Insider Trading June 3, 2026 05:13 PM

Director's Activity at Nu Skin Enterprises Amid Market Underperformance and Earnings Miss

Edwina Woodbury sells shares through a trading plan as NUS stock trades near 52-week lows, following disappointing Q1 results.

By Derek Hwang NUS

Nu Skin Enterprises director Edwina D. Woodbury executed transactions involving the sale of shares on June 1, 2026, utilizing a pre-arranged Rule 10b5-1 plan. This activity occurred while Nu Skin's stock price was trading near its 52-week low and after the company reported first-quarter earnings that failed to meet analyst expectations.

Director's Activity at Nu Skin Enterprises Amid Market Underperformance and Earnings Miss
NUS

Key Points

  • Director Edwina Woodbury executed a mixed transaction of selling shares under a Rule 10b5-1 plan while simultaneously acquiring another large block of stock.
  • The transactions occurred when Nu Skin's stock was trading near its 52-week low and following the release of disappointing Q1 2026 earnings that missed both EPS and revenue targets.
  • Despite recent financial setbacks, external analysis suggests the company may be undervalued based on its Fair Value assessment.

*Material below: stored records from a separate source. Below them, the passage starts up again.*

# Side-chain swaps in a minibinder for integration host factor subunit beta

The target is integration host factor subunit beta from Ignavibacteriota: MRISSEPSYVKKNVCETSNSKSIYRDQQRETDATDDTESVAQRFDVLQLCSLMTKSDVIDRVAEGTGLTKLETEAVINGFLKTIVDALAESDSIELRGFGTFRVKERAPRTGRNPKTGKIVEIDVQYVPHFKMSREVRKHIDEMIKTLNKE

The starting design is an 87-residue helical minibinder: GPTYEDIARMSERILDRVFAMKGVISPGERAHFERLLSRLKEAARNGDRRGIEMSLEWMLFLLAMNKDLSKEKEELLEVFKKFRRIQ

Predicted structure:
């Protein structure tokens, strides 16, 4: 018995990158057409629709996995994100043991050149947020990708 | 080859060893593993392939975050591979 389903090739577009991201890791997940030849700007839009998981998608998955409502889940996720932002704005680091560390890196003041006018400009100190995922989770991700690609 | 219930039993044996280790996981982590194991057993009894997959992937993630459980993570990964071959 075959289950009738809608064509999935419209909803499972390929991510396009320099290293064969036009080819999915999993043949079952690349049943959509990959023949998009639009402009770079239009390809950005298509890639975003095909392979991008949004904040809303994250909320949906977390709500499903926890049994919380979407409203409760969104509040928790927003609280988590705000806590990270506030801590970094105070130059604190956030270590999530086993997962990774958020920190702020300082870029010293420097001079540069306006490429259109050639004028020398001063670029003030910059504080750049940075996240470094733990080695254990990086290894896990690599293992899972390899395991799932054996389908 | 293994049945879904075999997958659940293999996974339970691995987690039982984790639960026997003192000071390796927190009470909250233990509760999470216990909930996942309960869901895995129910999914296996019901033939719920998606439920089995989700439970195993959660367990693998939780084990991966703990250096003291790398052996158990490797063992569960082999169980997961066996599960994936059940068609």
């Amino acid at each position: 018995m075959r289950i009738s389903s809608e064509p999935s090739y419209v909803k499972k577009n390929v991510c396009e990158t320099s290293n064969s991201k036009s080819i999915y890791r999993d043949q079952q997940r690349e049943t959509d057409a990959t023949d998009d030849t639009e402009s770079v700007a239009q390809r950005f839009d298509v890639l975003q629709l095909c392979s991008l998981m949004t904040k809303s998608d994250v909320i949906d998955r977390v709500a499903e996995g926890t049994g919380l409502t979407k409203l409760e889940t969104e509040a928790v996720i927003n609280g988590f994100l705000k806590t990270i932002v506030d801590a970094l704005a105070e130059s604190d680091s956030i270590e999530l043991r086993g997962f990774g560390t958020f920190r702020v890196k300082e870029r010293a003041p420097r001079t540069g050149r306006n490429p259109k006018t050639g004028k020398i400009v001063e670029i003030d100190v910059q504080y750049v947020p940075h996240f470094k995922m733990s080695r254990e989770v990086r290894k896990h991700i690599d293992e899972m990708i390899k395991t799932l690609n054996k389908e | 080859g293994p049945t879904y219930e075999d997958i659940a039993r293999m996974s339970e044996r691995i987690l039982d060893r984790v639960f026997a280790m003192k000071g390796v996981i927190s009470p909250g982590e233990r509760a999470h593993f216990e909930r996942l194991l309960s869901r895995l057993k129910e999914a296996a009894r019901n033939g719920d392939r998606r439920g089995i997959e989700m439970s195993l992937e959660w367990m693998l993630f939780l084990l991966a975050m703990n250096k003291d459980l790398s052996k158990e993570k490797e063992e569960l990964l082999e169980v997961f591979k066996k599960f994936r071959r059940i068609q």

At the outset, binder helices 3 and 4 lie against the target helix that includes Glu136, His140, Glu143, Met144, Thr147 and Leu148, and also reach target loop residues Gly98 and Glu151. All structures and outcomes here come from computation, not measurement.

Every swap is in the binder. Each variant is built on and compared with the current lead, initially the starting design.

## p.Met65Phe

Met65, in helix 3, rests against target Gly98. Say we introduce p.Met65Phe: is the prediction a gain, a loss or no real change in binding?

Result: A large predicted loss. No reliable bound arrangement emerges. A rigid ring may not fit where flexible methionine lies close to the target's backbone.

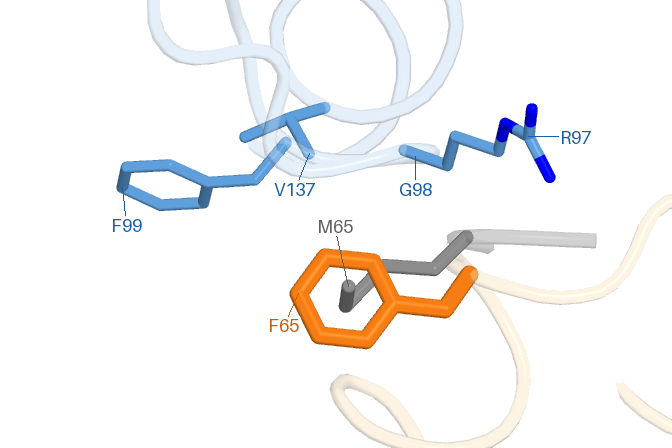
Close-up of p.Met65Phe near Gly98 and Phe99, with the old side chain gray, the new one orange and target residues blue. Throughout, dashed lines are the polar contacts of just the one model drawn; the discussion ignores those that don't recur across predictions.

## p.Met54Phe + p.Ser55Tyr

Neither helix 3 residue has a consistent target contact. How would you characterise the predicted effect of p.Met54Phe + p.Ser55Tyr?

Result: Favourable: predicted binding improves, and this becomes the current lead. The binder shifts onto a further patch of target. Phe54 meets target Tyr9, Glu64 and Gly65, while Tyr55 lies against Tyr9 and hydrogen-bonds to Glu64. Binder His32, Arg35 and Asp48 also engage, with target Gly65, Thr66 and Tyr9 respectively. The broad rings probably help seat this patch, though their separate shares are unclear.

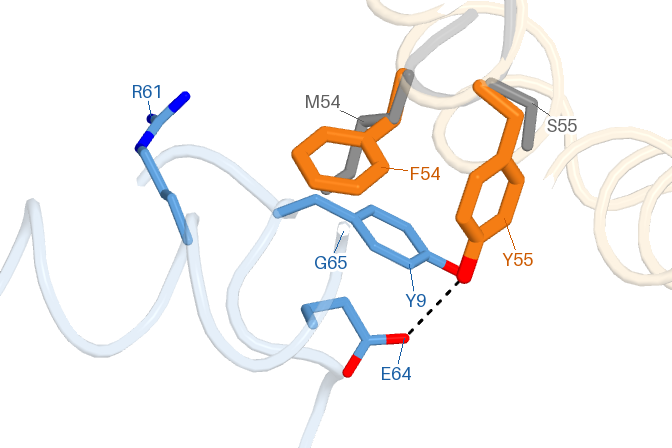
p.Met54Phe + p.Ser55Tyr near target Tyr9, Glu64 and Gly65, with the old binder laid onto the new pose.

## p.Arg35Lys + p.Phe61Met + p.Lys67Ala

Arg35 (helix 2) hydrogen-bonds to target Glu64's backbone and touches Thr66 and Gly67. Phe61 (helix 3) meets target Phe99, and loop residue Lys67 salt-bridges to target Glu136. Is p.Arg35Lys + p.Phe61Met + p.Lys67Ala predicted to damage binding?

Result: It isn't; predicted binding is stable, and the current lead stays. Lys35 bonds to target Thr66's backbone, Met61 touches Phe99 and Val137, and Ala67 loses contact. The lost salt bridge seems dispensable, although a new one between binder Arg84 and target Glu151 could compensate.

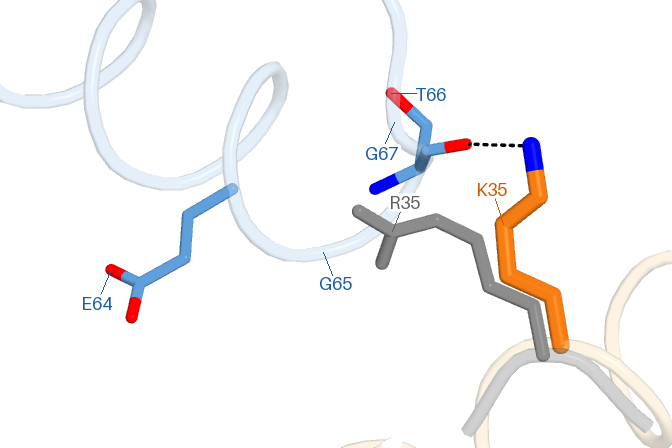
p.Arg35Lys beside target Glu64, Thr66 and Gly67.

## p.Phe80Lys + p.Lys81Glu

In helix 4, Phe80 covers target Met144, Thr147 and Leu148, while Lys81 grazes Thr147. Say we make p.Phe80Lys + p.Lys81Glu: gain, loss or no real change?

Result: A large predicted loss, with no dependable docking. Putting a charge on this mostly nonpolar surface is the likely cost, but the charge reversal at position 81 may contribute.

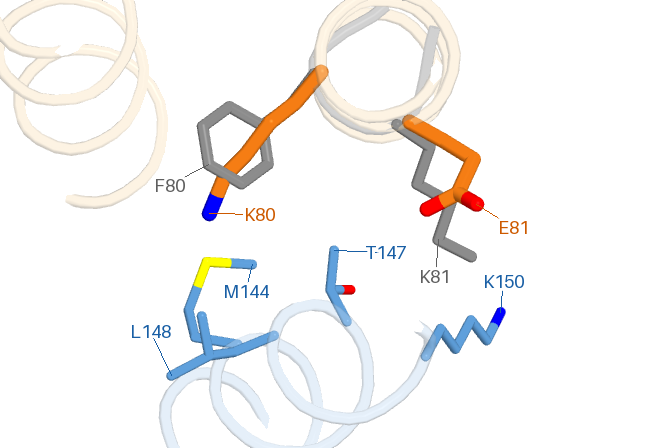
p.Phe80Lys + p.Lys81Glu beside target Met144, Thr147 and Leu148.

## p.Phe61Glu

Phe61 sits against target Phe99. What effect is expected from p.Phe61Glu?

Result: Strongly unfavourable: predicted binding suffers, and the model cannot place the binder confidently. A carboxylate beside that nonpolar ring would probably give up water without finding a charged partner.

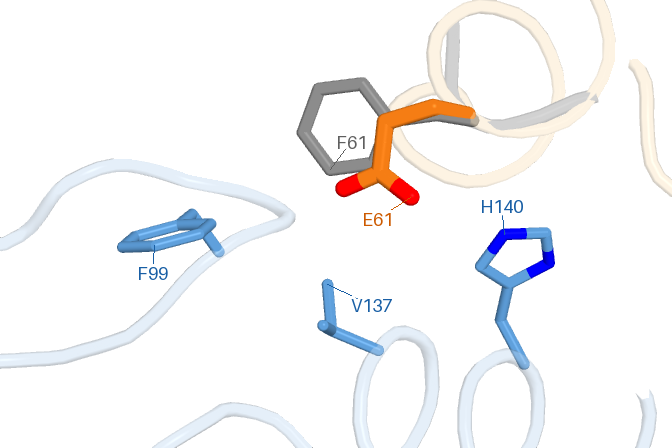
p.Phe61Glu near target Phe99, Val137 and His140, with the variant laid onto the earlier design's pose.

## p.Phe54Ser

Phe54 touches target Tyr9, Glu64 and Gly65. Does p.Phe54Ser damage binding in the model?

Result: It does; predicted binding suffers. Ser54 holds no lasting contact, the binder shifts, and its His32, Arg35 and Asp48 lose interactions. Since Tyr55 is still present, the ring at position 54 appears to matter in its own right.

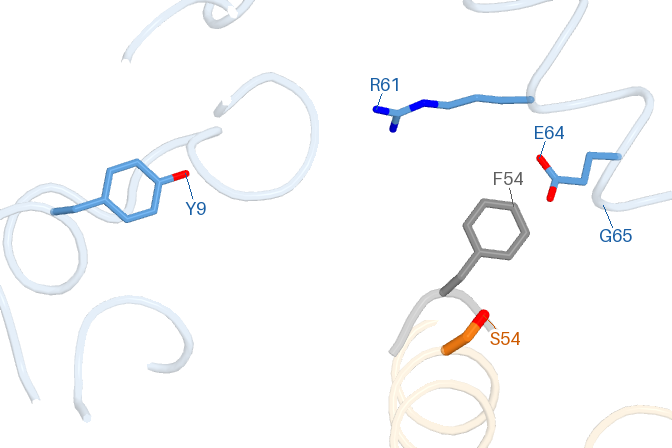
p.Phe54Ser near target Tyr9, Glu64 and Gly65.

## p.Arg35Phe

Nu Skin Enterprises, Inc. (NASDAQ:NUS) director Edwina D. Woodbury conducted notable share transactions on June 1, 2026. The activity included the divestiture of a specified amount of company stock, alongside an acquisition of additional shares.

Specifically, Ms. Woodbury sold 7,203 shares of Class A Common Stock at a price point of $5.70 per share. This sale was executed under the terms of a Rule 10b5-1 trading plan, which had been formally adopted on February 19, 2026. In a separate action on the same date, Ms. Woodbury acquired an additional holding of 26,643 shares of Class A Common Stock, at a price listed as $0.00 per share.

These combined transactions resulted in Ms. Woodbury's direct ownership of 62,433 shares of Nu Skin Enterprises Class A Common Stock.


The timing of these insider movements occurs against a backdrop of fluctuating market conditions for Nu Skin. The company’s stock was reported trading near its 52-week low of $5.52, with the current price noted at $5.28.

Further analysis available through InvestingPro suggests that based on its Fair Value assessment, Nu Skin may be considered undervalued, placing it among stocks identified as being highly undervalued. The platform also offers 17 additional tips for NUS investors seeking deeper insights into the company’s future potential.


Beyond the insider activity and current valuation metrics, recent corporate performance data adds context to the stock's movement. Nu Skin Enterprises released its first-quarter earnings report for 2026. These results indicated a challenging period for the firm, as key financial figures missed analyst projections.

The company reported adjusted earnings per share of $0.14. This figure was substantially lower than the $0.27 that had been forecasted by analysts. Furthermore, revenue also underperformed expectations, reaching $320.6 million when analysts had anticipated a total closer to $356.8 million.

These financial developments have drawn attention from various analyst firms. While specific mentions of upgrades or downgrades were not provided in the recent analysis, investors are keenly focused on these reported earnings and revenue numbers as critical indicators for assessing the company’s overall financial health. The situation underscores the importance of continuously monitoring both quarterly financial results and operational metrics when making investment decisions.


The market data presented shows Nu Skin trading at $5.28, which is noted to be down 0.32 (-5.71%) for the day, but also up 0.02 (+0.38%) after hours, suggesting varied intraday and post-market movement.

Risks

  • The primary risk highlighted is the failure to meet analyst expectations in the Q1 2026 earnings report, specifically concerning adjusted EPS and overall revenue.
  • A secondary uncertainty relates to the stock trading near its 52-week low of $5.52, indicating potential downward pressure on valuation despite undervaluation assessments.
  • The market's sensitivity to quarterly financial results means that continued underperformance in future earnings could sustain investor caution.